Barrett's esophagus does not have any specific symptoms, although patients with Barrett's esophagus may have symptoms related to GERD. It does, though, increase the risk of developing esophageal adenocarcinoma, which is a serious, potentially fatal cancer of the esophagus.
Although the risk of this cancer is higher in people with Barrett's esophagus, the disease is still rare. Less than 1% of people with Barrett's esophagus develop this particular cancer. Nevertheless, if you've been diagnosed with Barrett's esophagus, it's important to have routine examinations of your esophagus. With routine examination, your doctor can discover precancerous and cancer cells early, before they spread and when the disease is easier to treat.
Most people with acid reflux don't develop Barrett's esophagus. But in patients with frequent acid reflux, the normal cells in the esophagus may eventually be replaced by cells that are similar to cells in the intestine to become Barrett's esophagus.
Does GERD Always Cause Barrett's Esophagus?
Not everyone with GERD develops Barrett's esophagus. And not everyone with Barrett's esophagus had GERD. But long-term GERD is the primary risk factor.
The sample will be examined for the presence of precancerous cells or cancer. If the biopsy confirms the presence of Barrett's esophagus, your doctor will probably recommend a follow-up endoscopy and biopsy to examine more tissue for early signs of developing cancer.
If you have Barrett's esophagus but no cancer or precancerous cells are found, the doctor will still most likely recommend that you have periodic repeat endoscopy. This is a precaution, because cancer can develop in Barrett tissue years after diagnosing Barrett's esophagus. If precancerous cells are present in the biopsy, your doctor will discuss treatment and surveillance options with you.

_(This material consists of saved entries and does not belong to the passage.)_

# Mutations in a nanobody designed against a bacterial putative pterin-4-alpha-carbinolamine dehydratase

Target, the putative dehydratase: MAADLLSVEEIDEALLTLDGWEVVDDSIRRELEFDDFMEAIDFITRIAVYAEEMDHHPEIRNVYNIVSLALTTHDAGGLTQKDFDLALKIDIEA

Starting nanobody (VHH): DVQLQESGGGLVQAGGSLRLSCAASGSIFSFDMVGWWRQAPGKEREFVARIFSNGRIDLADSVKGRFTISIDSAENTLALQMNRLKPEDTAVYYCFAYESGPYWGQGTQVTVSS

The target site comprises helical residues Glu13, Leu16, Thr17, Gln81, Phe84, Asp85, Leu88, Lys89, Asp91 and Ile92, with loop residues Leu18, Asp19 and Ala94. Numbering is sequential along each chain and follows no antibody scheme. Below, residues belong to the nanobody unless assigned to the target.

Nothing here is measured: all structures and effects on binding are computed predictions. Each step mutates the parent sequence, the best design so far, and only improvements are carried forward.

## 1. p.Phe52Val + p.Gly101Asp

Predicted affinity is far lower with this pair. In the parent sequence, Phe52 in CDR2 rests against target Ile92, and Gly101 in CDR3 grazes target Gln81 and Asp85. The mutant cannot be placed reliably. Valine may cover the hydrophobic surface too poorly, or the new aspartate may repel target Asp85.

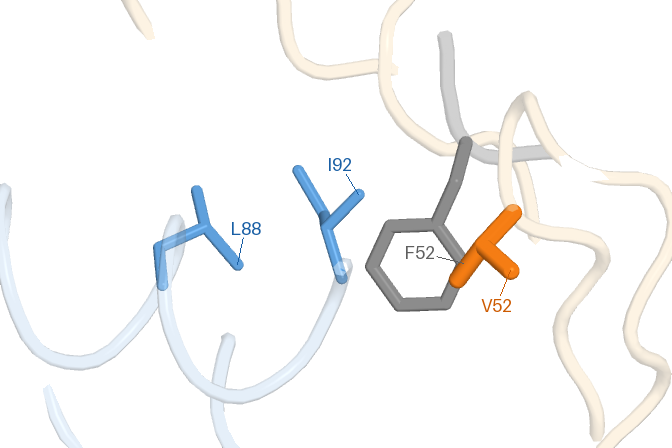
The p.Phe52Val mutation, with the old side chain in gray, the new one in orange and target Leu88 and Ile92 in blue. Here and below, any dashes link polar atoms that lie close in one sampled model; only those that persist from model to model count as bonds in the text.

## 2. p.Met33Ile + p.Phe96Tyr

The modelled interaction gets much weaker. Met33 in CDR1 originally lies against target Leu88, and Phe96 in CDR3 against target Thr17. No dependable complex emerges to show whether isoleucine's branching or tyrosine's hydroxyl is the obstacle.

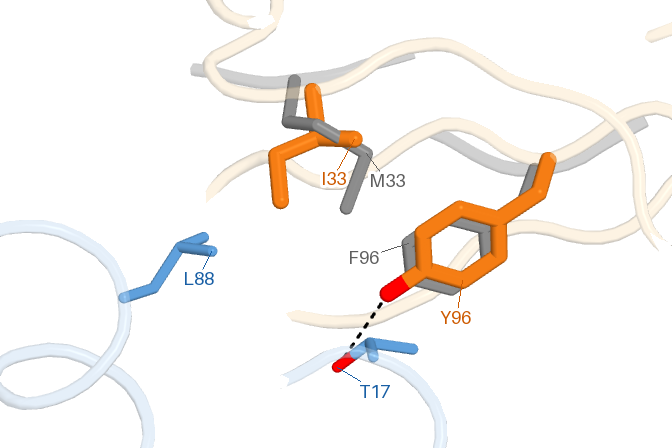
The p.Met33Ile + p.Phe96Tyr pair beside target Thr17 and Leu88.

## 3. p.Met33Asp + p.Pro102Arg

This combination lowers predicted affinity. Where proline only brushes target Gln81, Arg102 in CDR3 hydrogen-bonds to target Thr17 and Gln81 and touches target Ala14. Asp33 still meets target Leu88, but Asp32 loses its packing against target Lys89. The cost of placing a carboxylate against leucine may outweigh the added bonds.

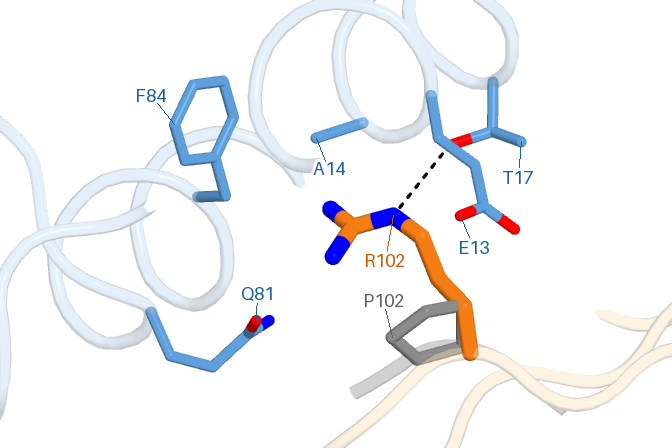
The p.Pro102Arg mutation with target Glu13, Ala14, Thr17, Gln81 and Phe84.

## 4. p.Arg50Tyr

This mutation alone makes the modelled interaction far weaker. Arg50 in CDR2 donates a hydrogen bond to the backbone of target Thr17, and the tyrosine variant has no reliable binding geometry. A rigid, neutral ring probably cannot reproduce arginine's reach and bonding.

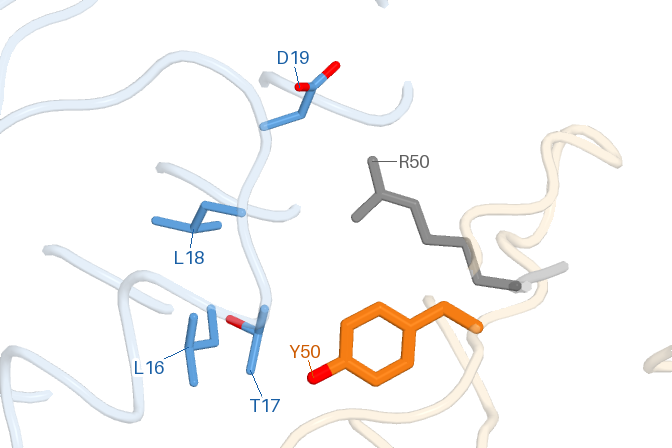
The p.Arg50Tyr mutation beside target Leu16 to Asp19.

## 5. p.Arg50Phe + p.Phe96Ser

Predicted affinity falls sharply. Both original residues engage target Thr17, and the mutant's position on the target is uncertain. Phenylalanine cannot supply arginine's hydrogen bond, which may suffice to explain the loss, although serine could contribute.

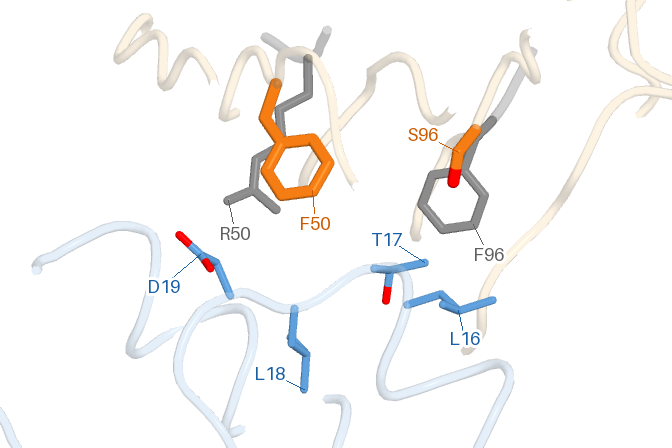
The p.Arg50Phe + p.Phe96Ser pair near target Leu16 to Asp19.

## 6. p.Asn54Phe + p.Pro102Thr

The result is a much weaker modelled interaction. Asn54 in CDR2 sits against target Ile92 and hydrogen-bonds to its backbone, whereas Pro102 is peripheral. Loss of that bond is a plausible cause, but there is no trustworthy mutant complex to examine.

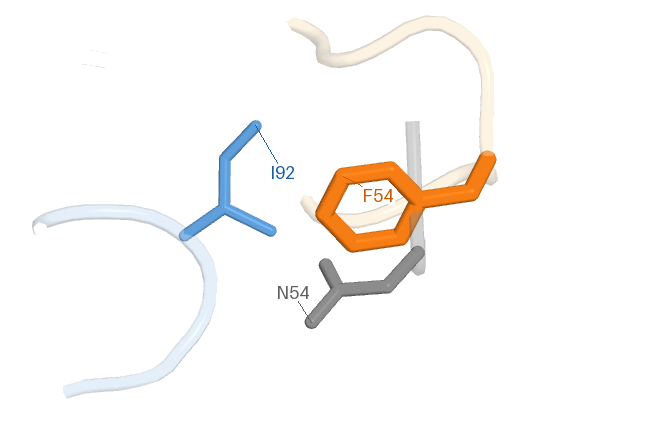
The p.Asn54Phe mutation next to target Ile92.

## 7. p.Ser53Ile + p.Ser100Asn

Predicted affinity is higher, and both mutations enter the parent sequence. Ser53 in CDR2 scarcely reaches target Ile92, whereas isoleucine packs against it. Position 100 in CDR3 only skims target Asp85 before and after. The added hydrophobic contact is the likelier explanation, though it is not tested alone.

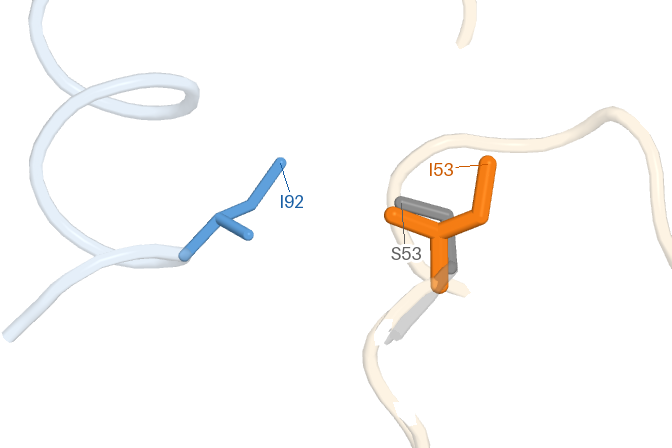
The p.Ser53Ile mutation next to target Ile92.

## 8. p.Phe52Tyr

Can Barrett's Esophagus Be Treated?
One of the primary goals of treatment is to prevent or slow the development of Barrett's esophagus by treating and controlling acid reflux. This is done with lifestyle changes and medication. Lifestyle changes include taking steps such as:
Make changes in your diet. Fatty foods, chocolate, caffeine, spicy foods, and peppermint can aggravate reflux.
Avoid alcohol, caffeinated drinks, and tobacco.
Lose weight. Being overweight increases your risk for reflux.
Sleep with the head of the bed elevated. Sleeping with your head raised may help prevent the acid in your stomach from flowing up into the esophagus.
Don't lie down for 3 hours after eating.
Take all medicines with plenty of water.
The doctor may also prescribe medications to help. Those medications may include:
Proton pump inhibitors that reduce the production of stomach acid
Antacids to neutralize stomach acid
H2 blockers that lessen the release of stomach acid
Promotility agents -- drugs that speed up the movement of food from the stomach to the intestines
A diagnosis of Barrett's esophagus is not a cause for major alarm. Barrett's esophagus, however, can lead to precancerous changes in a small number of people and has an increased risk for cancer. So, a diagnosis is a reason to work with your doctor to be watchful of your health.